Q&A Report: Metabolic Adaptations: The Physiology of Cold Acclimatization and Exercise in Rodent Models

Can you elaborate why you believe that cold exposure is inappropriate to measure non-shivering thermogenesis?

A. Bartelt: Cold exposure is a good inducer of non-shivering thermogenesis but using cold as a test for the NST capacity is inappropriate as it not only depends on NST, but many other potentially compensatory mechanisms.

Do you think that two populations of mice in different environments ( cold vs normal temperature) on the same diet would have different reactions in BAT and WAT?

A. Bartelt: Yes, the environment will have a strong impact – however, the programs are not the same in BAT and WAT, as these are also very different in tissue setup. Plus the response to diet will also depend on the temperature and vice versa. This is well documented for e.g., HFD vs. Western Diet.

In your publication you describe the wild-type and skeletal muscle Nampt KO mice, did you also phenotype the heterozygote animals? Do they have an intermediate phenotype or are levels still sufficient in these animals?

J. Treebak: While we do see a slight 10-15% reduction in skeletal muscle NAD in the heterozygous mice, this does not induce any phenotypes in the mice regarding body weight, body composition, blood glucose levels, exercise capacity, glucose tolerance or glucose-stimulated glucose uptake into skeletal muscle.

What do you think is the role/contribution of shivering thermogenesis to cold acclimatization?

A. Bartelt: Rodents use it a lot so it must be great but it is not required – mice can adapt to cold in the absence of NST.

What is the reason why failure to remove misfolded proteins results in 'whitening' of brown adipose tissue? Is it that these misfolded proteins lead loss of mitochondria?

A. Bartelt: I believe (it is difficult to experimentally prove it) that the utmost upstream event is clogging the ERAD machinery, accumulation of ubiquitinated proteins in the ER lumen and ER stress – further down the line is mitochondrial dysfunction and insufficient mitochondrial regeneration

Will temperature (cold) affect brown adipocyte differentiation in vitro?
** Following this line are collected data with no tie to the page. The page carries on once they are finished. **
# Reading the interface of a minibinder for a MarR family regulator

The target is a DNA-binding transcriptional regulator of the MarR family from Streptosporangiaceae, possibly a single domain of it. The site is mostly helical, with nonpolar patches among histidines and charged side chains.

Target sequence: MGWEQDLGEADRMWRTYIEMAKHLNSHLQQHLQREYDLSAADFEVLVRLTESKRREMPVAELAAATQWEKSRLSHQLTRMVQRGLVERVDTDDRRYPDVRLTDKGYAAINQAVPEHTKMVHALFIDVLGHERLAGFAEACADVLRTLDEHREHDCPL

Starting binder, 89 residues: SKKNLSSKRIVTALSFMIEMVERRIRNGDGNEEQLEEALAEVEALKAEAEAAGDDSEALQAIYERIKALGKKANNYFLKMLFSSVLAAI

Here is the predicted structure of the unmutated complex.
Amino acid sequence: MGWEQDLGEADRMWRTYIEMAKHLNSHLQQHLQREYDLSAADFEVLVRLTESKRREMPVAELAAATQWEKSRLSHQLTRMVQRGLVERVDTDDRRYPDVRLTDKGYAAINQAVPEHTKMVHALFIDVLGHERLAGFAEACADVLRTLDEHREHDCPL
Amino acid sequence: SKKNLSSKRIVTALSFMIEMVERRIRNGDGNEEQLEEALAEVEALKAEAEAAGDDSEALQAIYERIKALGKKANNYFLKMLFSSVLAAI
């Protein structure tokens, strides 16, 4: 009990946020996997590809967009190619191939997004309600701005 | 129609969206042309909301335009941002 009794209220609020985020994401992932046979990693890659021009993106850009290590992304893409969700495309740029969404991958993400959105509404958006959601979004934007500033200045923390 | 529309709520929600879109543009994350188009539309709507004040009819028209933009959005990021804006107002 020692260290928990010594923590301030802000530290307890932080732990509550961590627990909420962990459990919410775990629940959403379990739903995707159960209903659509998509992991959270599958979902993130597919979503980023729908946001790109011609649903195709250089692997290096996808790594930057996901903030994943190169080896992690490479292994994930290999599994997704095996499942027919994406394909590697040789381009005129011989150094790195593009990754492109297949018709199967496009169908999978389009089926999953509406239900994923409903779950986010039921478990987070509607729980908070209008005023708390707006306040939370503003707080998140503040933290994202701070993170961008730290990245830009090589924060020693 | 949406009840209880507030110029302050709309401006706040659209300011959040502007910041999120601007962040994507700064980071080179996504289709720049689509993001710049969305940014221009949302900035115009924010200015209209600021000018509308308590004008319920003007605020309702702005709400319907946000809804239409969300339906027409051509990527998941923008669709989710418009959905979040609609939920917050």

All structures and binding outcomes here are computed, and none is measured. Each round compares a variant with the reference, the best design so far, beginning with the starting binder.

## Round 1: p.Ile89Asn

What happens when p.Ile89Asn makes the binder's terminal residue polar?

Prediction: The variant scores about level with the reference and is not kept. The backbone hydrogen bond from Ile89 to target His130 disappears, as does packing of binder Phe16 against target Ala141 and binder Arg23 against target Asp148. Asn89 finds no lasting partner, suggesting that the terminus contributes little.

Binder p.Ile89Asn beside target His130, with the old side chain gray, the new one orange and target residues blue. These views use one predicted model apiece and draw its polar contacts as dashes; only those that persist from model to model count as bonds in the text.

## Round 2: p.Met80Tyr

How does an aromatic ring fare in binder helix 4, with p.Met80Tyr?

A. Bartlet: There are a few reports that have seen cold effects on adipocytes in vitro – but usually in vivo the cells don’t get cold, actually rather the opposite, the brown fat is warmer than the rest of the body

If brown adipose tissue has to do with thermogenesis, in animals on a high-fat diet, would we expect thermogenesis to be more on-going and will this have an impact on, for example, carbohydrate metabolism? What could be the explanation?
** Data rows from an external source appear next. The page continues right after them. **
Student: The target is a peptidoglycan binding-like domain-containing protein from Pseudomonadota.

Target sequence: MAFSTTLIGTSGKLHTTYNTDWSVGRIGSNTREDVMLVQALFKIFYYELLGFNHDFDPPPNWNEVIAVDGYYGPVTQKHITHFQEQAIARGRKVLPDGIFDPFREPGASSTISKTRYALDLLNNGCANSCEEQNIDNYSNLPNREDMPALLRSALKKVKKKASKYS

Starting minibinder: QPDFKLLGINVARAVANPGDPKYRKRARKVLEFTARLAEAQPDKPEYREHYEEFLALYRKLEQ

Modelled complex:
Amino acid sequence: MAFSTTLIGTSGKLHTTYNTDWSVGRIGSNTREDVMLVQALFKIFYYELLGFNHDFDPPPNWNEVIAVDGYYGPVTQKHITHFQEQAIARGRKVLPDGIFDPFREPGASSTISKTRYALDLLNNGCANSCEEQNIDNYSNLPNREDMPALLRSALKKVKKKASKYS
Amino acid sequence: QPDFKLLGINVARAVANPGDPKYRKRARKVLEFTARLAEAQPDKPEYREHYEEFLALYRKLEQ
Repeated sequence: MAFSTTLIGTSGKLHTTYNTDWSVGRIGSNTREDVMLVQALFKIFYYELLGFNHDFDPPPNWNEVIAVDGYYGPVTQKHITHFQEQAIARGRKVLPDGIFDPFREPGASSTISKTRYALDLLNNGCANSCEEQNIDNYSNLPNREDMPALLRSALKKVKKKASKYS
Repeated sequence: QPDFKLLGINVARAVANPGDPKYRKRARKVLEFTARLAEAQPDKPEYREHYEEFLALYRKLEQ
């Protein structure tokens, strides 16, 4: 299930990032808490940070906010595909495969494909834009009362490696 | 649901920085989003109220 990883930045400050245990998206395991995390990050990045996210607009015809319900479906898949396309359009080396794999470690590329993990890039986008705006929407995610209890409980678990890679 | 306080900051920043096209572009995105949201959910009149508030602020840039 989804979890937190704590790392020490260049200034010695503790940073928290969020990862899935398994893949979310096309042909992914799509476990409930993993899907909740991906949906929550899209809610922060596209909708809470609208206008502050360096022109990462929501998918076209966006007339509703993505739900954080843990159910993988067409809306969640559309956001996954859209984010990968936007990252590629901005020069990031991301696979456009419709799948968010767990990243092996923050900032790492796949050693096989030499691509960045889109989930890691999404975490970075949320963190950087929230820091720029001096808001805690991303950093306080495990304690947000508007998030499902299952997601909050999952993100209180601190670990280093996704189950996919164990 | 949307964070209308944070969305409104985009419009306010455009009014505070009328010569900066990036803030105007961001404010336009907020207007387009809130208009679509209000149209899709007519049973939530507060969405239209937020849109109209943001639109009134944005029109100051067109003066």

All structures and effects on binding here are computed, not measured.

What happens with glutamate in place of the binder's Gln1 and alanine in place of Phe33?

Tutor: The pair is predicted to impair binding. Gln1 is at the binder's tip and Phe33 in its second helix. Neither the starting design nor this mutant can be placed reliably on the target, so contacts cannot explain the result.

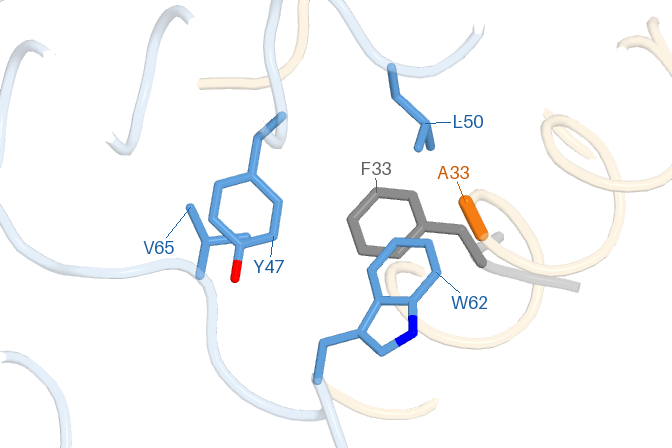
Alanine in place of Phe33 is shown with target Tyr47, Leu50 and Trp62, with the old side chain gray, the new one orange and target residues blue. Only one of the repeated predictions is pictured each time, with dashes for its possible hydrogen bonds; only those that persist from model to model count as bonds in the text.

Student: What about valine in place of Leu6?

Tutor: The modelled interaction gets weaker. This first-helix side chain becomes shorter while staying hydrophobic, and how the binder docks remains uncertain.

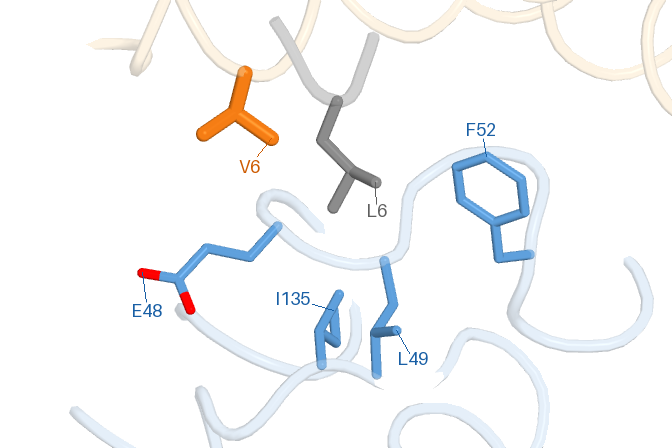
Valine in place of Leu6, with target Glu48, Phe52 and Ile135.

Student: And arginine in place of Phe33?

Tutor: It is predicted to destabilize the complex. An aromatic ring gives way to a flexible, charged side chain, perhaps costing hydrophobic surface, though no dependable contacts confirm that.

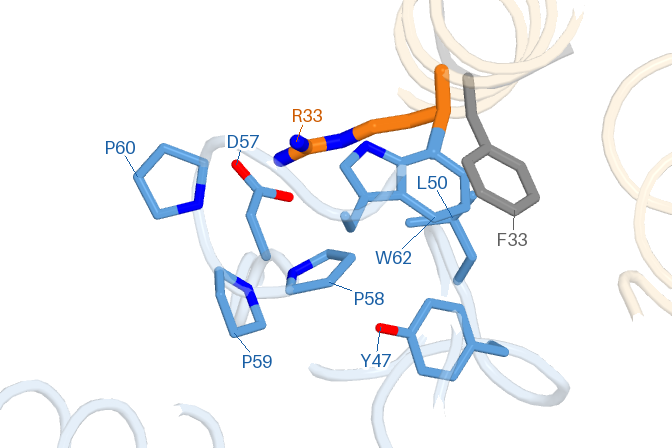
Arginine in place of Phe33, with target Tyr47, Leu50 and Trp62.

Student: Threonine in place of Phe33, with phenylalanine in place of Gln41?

A. Bartelt: HFD feeding recruits brown fat, it activates it – only after prolonged feeding does metabolic disease, driven by insulin resistance, reduce brown fat capacity.

When culturing adipocytes in vitro, how important is the temperature of the incubator? Can a decreased incubator temperature induce browning and is 37°C appropriate with respect to thermoneutrality?
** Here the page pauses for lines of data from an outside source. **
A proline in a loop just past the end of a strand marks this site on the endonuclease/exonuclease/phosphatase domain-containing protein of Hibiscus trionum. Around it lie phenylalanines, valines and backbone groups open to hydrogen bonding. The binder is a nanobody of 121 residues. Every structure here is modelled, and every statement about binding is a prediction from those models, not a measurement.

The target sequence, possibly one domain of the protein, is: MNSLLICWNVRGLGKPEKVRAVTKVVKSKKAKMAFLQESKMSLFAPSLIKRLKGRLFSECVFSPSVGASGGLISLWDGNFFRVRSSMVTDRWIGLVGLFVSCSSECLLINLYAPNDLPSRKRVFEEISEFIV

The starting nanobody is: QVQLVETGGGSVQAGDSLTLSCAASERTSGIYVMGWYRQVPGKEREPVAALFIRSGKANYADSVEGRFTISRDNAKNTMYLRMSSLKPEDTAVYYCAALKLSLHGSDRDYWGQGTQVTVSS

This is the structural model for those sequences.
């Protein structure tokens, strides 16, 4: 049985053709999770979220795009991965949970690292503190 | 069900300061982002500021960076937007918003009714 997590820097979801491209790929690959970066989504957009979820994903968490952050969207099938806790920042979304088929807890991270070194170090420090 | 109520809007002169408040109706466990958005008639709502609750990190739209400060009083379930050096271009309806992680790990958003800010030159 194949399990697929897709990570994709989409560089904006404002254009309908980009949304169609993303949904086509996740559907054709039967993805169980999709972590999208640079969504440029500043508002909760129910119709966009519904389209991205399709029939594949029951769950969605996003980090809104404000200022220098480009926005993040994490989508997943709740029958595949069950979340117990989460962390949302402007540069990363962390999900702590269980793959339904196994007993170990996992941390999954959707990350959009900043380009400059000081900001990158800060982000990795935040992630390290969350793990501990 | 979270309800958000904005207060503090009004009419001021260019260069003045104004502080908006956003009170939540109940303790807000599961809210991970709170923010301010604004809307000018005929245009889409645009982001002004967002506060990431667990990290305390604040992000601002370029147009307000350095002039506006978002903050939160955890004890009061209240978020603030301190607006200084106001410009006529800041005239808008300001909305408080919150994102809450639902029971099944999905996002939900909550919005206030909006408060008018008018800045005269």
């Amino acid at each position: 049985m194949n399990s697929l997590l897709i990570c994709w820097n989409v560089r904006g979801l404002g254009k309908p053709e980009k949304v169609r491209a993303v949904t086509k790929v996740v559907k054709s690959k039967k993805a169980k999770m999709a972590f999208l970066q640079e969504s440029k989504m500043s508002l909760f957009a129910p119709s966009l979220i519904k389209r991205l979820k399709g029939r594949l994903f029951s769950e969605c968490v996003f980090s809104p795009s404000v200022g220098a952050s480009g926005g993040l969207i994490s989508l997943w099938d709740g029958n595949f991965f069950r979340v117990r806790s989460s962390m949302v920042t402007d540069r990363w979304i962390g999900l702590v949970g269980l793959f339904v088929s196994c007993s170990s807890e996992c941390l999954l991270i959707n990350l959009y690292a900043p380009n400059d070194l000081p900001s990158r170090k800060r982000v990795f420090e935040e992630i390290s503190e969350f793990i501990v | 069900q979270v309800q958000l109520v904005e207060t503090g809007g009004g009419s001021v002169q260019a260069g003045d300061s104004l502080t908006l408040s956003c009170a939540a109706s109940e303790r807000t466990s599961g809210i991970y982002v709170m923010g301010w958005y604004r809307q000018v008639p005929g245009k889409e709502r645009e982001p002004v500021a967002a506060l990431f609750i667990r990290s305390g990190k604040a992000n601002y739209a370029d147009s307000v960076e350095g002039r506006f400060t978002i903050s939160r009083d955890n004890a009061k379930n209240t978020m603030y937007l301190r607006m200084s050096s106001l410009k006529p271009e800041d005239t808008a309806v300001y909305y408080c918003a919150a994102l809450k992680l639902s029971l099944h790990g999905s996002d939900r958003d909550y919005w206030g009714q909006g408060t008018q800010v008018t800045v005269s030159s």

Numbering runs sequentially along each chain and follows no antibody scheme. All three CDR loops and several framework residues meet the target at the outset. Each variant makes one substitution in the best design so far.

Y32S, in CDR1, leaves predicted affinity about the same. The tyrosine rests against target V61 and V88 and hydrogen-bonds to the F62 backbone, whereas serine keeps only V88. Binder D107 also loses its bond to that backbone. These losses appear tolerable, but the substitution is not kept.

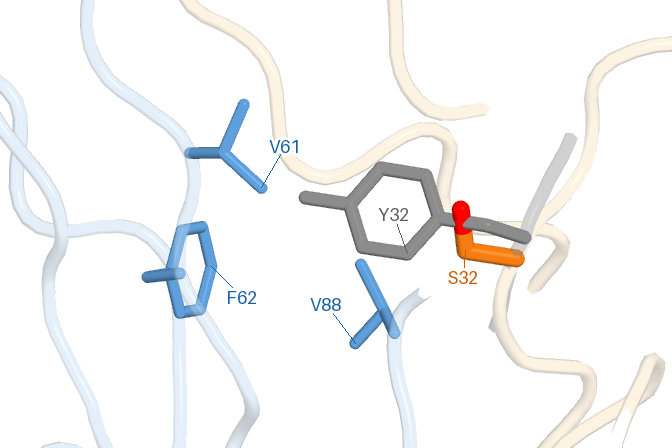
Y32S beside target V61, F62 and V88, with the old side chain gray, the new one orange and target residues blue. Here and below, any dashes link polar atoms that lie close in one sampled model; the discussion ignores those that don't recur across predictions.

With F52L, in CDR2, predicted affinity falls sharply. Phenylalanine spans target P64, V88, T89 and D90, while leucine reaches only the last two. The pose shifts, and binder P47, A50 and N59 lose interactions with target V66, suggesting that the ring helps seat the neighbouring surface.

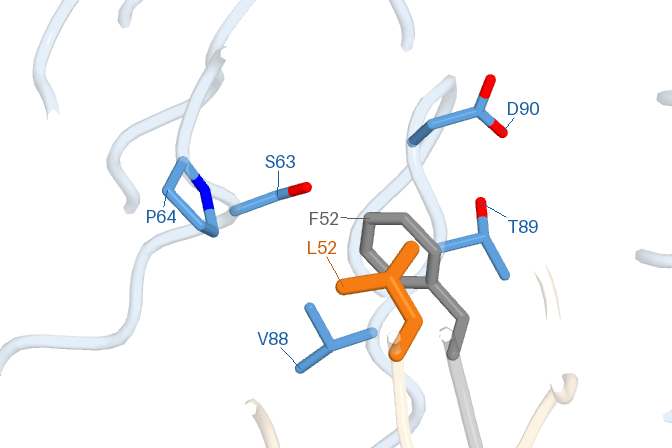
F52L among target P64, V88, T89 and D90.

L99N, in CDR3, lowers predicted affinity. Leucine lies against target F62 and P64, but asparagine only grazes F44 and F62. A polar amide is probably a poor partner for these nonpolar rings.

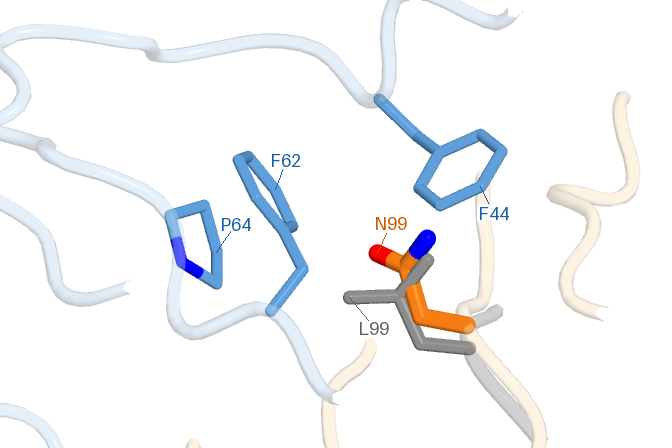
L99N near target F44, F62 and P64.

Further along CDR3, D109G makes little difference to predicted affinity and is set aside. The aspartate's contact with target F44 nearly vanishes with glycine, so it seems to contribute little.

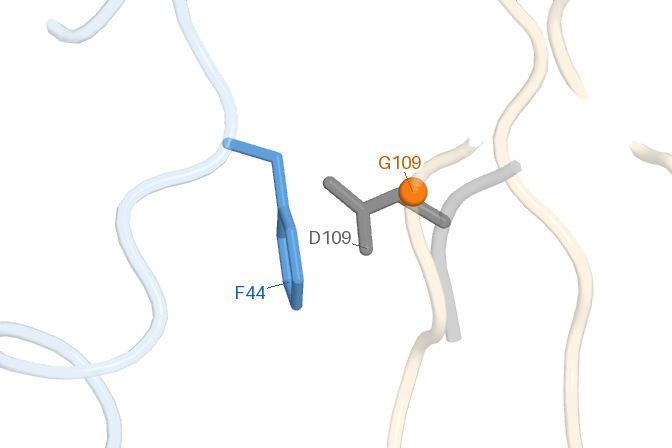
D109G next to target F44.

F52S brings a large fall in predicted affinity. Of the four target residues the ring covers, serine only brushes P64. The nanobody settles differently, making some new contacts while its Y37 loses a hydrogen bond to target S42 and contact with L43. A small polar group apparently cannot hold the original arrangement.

A. Bartelt: For reproducibility, the temperature needs to be controlled for. There are reports that have seen cold effects on adipocytes in vitro – but usually in vivo the cells don’t get cold, actually rather the opposite, the brown fat is warmer than the rest of the body.

What is the strange peak at 36 hours in RER and Oxygen Consumption graphs in the running wheels experiment?

J. Treebak: The ‘strange’ peaks appear because we had to open the cage and take the mice out of the system. So these peaks are just artefacts and has no physiological relevance.

Have you noticed sex-related differences in your assays?

A. Bartelt: The fundamentals of brown fat are very similar between sexes but, as females are smaller, their temperature homeostasis is slightly different compared to males.

Given that BAT depots in humans are quite limited, do you think that cold acclimation in humans will take part mostly in skeletal muscle?

A. Bartelt: Thermoregulation is completely different in humans; we regulate heat loss much more than mice, have less NST, and more muscle contribution relative to body size.

Does cold adaptation in mice vary by strain, eg C57 vs Balb-c?

A. Bartelt: Yes, the strain is an important measure and must be accounted for.